YOUR GOAL: For the records below, print the lines from the line with "## Round 1: Y32G" through the line with "The binder's Y32" exactly as written; include both end lines and exclude the rest.

[Dataset entries]
§

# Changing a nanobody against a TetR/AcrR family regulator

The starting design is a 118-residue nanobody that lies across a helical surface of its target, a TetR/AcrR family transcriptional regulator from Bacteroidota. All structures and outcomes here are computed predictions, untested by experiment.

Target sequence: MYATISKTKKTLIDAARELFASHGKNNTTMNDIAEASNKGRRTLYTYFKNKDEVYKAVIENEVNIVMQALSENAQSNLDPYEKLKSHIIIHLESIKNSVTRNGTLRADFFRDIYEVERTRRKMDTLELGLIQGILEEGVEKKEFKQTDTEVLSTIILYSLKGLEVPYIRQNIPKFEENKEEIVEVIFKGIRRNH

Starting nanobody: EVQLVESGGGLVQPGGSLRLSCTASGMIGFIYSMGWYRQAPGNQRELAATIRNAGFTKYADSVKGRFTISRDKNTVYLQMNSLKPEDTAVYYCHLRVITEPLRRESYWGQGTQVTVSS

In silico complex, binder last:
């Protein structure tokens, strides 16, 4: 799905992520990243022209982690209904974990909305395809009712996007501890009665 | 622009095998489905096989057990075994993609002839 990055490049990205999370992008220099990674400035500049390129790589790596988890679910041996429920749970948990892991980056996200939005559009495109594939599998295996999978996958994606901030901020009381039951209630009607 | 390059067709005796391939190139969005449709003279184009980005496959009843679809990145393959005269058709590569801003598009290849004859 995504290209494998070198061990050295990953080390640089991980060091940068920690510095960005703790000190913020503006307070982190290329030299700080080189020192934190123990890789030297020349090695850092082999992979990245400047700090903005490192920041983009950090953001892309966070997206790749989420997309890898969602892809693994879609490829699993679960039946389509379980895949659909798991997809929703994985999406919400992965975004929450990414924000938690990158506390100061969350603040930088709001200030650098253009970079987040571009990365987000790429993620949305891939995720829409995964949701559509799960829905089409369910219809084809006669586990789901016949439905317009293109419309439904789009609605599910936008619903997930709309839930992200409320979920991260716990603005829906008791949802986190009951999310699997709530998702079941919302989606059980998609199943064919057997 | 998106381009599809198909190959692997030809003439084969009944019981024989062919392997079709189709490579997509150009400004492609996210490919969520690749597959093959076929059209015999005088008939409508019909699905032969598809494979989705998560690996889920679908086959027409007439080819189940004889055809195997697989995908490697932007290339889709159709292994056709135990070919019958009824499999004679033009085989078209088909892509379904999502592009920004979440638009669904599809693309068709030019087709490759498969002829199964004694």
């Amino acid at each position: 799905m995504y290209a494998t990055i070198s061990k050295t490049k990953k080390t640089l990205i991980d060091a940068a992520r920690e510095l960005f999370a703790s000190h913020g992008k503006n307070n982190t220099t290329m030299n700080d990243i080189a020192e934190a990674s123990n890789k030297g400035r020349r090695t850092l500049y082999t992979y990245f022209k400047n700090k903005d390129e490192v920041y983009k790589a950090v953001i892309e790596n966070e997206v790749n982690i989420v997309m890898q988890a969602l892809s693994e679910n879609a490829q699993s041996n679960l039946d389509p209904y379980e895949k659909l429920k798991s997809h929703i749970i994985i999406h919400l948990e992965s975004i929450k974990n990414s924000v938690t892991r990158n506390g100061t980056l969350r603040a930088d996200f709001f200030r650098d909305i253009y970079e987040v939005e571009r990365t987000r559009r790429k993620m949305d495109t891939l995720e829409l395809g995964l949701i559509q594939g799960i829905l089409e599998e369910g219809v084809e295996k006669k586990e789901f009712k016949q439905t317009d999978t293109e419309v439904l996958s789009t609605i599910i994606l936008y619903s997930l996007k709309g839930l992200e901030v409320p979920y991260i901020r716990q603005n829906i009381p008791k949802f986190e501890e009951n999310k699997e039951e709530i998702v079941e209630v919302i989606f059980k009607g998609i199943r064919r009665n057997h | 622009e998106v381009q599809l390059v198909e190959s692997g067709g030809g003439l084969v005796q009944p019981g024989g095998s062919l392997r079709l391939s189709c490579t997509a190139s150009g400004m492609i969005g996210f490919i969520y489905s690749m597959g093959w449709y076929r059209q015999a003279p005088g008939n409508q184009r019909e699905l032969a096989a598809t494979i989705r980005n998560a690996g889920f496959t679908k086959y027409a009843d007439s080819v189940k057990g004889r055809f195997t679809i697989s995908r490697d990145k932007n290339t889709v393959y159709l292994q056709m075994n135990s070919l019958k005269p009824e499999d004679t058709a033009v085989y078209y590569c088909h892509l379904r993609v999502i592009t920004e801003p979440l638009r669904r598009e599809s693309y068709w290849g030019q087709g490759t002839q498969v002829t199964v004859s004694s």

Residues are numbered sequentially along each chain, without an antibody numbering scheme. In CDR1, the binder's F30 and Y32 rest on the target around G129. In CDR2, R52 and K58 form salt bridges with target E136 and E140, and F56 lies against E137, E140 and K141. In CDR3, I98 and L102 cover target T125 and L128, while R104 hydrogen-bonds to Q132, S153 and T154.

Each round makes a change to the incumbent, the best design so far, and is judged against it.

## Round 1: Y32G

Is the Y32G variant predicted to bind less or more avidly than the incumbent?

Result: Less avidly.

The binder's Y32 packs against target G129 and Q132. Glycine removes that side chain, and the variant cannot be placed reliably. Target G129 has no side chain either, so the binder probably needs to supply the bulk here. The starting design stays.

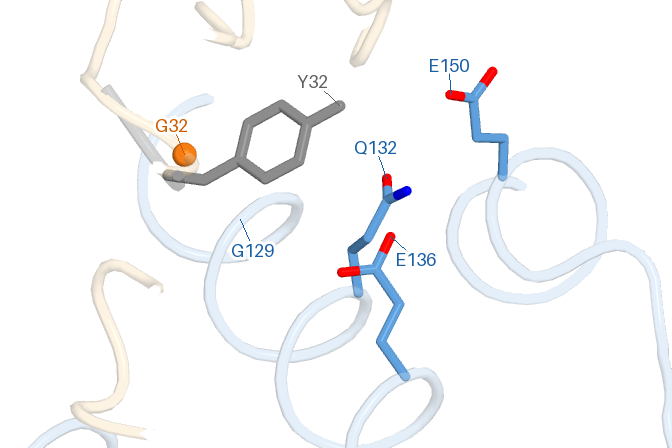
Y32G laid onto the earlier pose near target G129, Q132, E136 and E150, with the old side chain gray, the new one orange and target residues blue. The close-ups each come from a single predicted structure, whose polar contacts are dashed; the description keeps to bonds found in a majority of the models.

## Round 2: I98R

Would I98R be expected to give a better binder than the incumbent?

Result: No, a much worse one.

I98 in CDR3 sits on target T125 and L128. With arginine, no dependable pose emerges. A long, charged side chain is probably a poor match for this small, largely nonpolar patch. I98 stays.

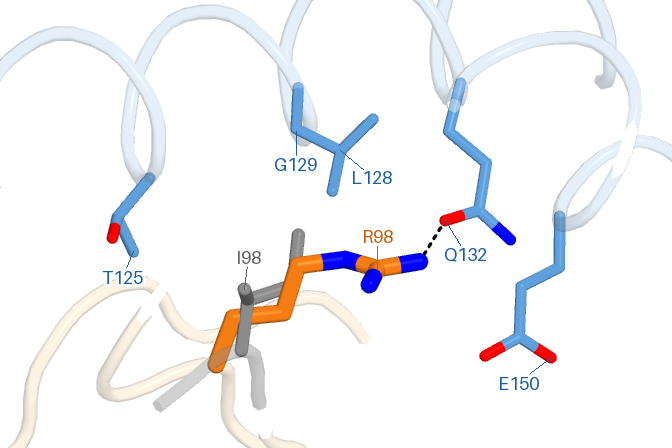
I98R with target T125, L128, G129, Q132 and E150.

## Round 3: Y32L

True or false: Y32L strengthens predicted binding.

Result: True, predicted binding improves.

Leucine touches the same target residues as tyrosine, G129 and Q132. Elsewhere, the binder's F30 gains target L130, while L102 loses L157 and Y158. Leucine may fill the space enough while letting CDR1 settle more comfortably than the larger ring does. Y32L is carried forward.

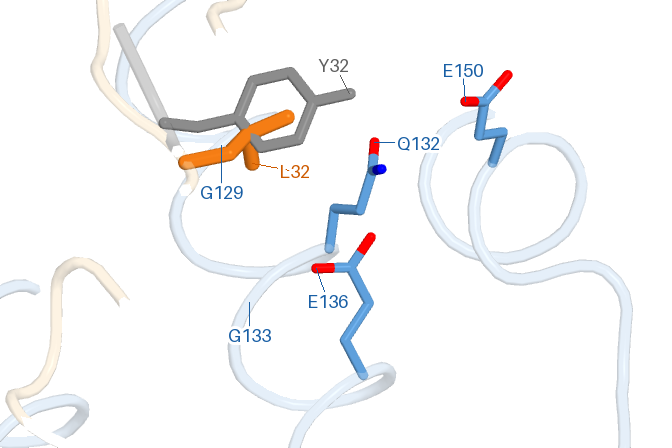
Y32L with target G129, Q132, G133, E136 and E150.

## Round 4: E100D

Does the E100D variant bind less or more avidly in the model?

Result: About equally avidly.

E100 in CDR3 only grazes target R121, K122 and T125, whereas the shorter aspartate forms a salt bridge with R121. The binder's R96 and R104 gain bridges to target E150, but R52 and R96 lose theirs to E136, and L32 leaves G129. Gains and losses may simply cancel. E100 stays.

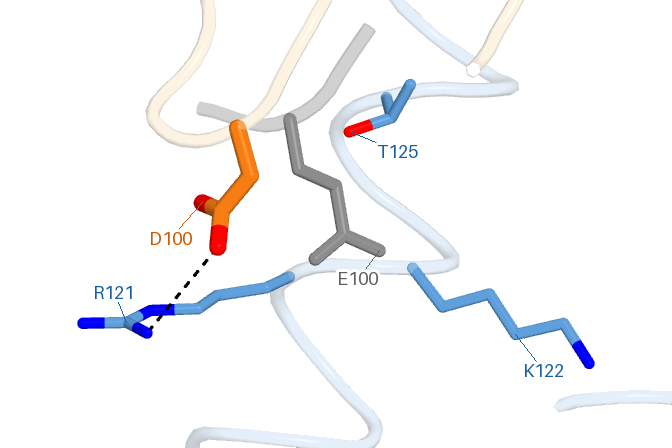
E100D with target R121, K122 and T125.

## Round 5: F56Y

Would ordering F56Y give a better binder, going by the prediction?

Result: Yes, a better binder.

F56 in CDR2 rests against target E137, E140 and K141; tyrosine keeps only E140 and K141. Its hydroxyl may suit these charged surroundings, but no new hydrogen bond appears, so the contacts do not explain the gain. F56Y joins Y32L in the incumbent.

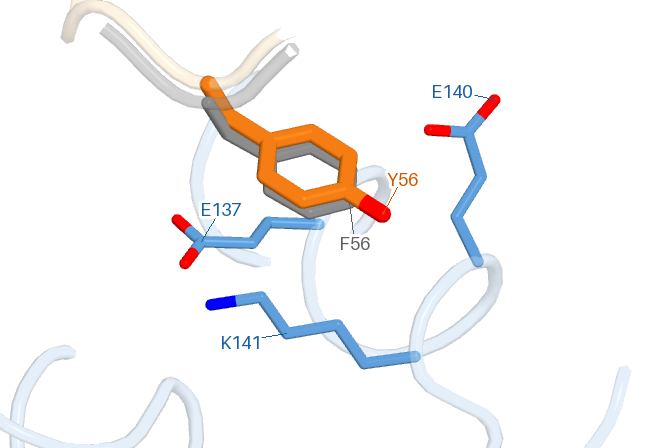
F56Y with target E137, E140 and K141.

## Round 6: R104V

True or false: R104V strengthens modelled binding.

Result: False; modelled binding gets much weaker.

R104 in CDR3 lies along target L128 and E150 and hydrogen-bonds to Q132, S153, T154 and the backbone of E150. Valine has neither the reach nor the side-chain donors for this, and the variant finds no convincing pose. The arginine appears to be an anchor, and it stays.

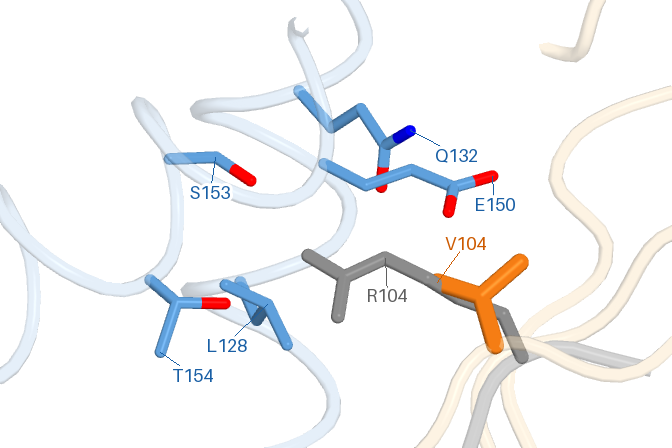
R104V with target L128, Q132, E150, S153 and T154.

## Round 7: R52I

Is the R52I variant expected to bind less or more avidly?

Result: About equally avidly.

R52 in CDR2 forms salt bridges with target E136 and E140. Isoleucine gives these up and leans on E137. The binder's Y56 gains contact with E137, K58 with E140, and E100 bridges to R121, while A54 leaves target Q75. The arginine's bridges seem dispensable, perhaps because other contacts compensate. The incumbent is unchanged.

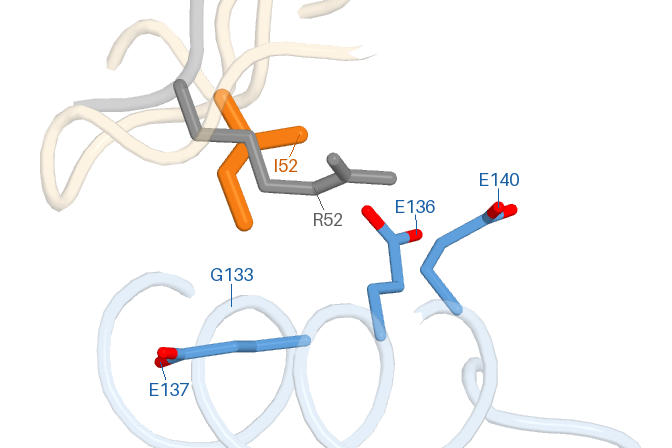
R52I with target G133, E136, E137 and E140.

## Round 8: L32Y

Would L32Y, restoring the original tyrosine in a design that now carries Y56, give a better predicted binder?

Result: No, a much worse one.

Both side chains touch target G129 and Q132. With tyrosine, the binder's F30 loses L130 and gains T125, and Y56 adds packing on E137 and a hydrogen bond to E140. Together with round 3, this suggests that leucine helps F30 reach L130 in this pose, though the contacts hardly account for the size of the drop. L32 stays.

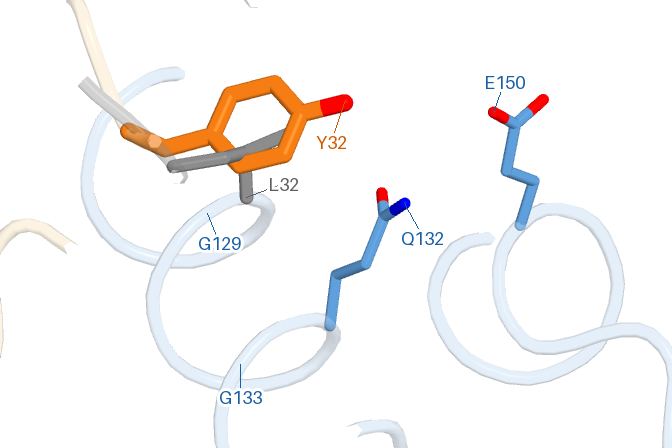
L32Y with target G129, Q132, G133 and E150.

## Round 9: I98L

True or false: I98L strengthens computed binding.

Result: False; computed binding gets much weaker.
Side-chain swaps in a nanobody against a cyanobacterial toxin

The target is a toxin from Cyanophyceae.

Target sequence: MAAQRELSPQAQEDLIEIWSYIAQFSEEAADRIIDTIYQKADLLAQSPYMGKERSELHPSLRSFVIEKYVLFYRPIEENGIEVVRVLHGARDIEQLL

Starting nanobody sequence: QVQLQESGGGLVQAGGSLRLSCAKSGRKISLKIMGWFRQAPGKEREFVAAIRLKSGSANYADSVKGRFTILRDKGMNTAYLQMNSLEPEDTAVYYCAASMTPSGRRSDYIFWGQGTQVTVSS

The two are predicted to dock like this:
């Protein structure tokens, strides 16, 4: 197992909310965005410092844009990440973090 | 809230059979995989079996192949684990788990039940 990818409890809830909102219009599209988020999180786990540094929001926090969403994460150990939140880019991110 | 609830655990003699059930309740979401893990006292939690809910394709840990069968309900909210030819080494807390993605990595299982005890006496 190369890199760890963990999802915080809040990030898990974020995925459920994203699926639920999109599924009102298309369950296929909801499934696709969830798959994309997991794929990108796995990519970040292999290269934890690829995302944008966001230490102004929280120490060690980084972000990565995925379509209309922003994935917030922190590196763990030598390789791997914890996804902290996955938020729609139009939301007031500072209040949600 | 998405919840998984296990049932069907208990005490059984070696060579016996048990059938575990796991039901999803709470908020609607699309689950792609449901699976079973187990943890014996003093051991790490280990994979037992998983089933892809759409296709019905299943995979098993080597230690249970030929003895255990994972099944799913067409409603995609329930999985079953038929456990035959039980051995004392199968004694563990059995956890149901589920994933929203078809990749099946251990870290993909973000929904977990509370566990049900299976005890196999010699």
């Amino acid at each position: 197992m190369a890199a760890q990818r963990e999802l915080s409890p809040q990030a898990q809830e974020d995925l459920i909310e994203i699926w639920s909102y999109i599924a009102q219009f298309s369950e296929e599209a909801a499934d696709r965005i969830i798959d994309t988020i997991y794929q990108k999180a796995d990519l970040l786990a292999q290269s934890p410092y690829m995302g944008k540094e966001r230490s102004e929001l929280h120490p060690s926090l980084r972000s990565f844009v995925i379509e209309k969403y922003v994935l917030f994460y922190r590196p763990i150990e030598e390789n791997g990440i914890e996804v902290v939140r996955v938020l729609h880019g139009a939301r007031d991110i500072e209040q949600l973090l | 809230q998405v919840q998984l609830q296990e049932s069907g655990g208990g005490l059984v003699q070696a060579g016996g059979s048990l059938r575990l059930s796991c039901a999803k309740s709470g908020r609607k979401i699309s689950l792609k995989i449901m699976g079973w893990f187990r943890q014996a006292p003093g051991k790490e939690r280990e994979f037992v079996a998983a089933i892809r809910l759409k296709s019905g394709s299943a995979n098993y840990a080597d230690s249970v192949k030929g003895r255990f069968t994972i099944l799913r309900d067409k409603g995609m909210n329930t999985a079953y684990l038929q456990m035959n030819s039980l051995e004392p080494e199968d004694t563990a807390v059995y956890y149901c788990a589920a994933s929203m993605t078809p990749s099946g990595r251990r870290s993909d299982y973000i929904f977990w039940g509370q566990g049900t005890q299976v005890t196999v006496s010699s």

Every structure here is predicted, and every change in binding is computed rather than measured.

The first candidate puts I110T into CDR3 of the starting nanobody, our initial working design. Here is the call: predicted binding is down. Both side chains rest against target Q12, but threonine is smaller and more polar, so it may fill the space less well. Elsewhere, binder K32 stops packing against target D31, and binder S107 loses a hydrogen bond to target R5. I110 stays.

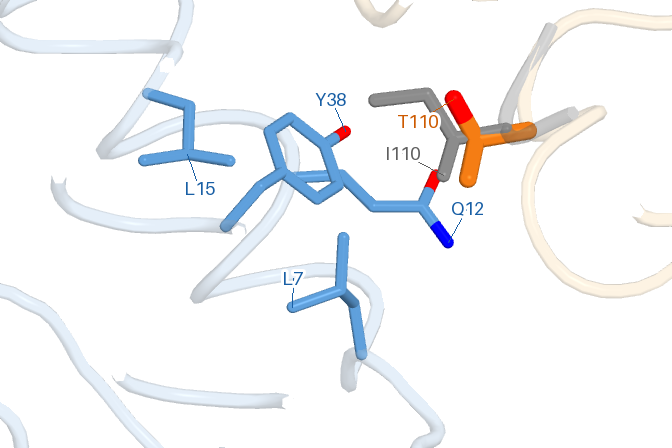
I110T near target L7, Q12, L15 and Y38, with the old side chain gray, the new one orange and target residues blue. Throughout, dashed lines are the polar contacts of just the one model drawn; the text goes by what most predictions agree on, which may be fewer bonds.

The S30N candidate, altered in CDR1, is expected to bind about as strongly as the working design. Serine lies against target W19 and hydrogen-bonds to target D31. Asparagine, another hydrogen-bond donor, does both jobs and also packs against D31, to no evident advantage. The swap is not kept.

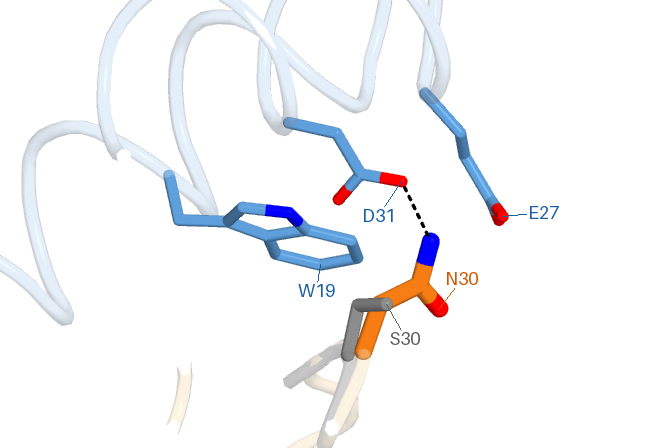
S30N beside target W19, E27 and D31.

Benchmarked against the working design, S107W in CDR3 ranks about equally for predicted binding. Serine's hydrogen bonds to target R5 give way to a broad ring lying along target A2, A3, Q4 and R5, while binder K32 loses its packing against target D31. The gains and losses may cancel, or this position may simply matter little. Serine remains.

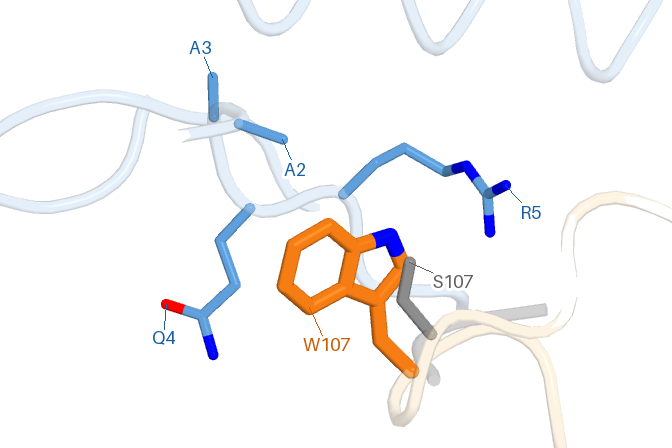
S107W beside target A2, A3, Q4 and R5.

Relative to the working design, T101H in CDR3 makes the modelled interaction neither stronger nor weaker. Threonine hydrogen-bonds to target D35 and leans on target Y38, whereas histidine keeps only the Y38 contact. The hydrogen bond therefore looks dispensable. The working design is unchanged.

§

SOLUTION TO THE PROBLEM:
## Round 1: Y32G

Is the Y32G variant predicted to bind less or more avidly than the incumbent?

Result: Less avidly.

The binder's Y32 packs against target G129 and Q132. Glycine removes that side chain, and the variant cannot be placed reliably. Target G129 has no side chain either, so the binder probably needs to supply the bulk here. The starting design stays.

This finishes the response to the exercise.